Niemniej wczorajszy handel na Wall Street zakończył się lekkimi spadkami indeksów - można to wiązać z ostatnimi bardziej "jastrzębimi" komentarzami płynącymi ze strony przedstawicieli FED, które paradoksalnie zwiększają ryzyko poważniejszej recesji - stałoby się tak, gdyby ostatecznie polityka była znacznie bardziej restrykcyjna przed dłuższy czas. W krótkim okresie kluczowe będą publikacje danych makro - w przyszłym tygodniu mamy m.in. styczniową inflację CPI we wtorek, oraz sprzedaż detaliczną i produkcję przemysłową w środę. Mogą one pomóc w ocenie, na ile ostatnie odreagowanie dolara może być dalej kontynuowane w perspektywie do posiedzenia FED 22 marca.

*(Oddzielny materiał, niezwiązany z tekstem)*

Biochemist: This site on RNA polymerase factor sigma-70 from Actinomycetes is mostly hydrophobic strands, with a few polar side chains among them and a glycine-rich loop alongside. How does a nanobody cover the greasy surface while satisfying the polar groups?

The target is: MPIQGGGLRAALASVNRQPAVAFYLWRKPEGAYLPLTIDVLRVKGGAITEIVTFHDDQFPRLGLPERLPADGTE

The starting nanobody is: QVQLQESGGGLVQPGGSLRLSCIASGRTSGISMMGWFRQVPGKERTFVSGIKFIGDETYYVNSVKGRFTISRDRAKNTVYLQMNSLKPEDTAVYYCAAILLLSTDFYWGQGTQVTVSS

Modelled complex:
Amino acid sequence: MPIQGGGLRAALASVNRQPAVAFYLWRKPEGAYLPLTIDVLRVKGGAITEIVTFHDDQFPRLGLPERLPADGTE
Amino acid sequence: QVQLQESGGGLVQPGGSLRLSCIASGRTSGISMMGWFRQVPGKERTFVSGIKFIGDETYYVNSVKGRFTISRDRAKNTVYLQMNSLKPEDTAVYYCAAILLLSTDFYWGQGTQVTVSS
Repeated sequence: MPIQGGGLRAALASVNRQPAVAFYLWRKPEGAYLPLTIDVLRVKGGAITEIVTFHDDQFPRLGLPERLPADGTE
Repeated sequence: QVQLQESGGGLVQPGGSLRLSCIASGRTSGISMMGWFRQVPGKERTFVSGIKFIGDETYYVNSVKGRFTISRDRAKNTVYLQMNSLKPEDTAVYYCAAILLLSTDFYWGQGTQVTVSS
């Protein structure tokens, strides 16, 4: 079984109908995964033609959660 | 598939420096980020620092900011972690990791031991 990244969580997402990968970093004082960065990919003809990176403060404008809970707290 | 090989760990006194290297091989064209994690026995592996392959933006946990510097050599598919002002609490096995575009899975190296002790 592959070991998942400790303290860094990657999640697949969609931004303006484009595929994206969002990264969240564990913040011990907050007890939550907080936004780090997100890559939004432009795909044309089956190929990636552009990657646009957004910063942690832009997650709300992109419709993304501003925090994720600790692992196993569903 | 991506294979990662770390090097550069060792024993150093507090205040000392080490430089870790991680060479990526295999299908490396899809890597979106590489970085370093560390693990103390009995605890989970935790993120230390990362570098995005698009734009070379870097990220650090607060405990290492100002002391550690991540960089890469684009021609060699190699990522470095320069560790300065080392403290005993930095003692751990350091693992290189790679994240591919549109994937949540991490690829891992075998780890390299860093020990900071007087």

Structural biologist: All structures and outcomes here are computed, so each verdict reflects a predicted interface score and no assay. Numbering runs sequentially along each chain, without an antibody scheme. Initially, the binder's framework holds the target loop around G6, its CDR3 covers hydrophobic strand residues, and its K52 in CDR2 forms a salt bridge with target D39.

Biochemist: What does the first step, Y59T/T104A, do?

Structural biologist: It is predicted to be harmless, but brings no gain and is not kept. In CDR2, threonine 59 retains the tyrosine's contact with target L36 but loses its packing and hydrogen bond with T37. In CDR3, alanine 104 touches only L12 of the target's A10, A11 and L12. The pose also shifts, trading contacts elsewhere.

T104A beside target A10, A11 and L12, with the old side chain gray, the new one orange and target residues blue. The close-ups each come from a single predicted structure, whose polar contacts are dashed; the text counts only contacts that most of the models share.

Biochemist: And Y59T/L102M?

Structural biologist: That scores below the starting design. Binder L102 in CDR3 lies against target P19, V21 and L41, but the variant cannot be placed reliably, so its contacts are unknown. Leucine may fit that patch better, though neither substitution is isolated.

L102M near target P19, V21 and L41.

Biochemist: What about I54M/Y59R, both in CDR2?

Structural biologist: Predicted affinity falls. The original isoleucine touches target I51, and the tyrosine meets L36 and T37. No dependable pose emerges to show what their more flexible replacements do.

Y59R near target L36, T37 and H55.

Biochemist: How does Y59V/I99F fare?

Dzisiaj nad ranem uwagę znów przyciąga jen. Po tym jak agencje podały, że wiceprezes Amamiya miał ostatecznie odrzucić ofertę premiera Kishidy, co do objęcia schedy po odchodzącym w kwietniu prezesie Kuroda, agencja Nikkei opublikowała, że taka oferta miała zostać złożona mało znanemu prof. Kazuo Ueda, chociaż zasiadał on już w organach BOJ w latach 1998-2005. Jen zareagował na te spekulacje umocnieniem, chociaż bardziej jest to reakcja na rezygnację "gołębiego" Amamiya. Trudno ocenić poglądy prof. Ueda, ale patrząc na ostatnie doniesienia ze środowiska premiera Kishida, raczej można się domyślać, że będzie on zwolennikiem "umiarkowanych i dobrze przemyślanych" zmian w polityce monetarnej. Datą, kiedy poznamy ostateczne nominacje na stanowiska w BOJ, jest 14 lutego.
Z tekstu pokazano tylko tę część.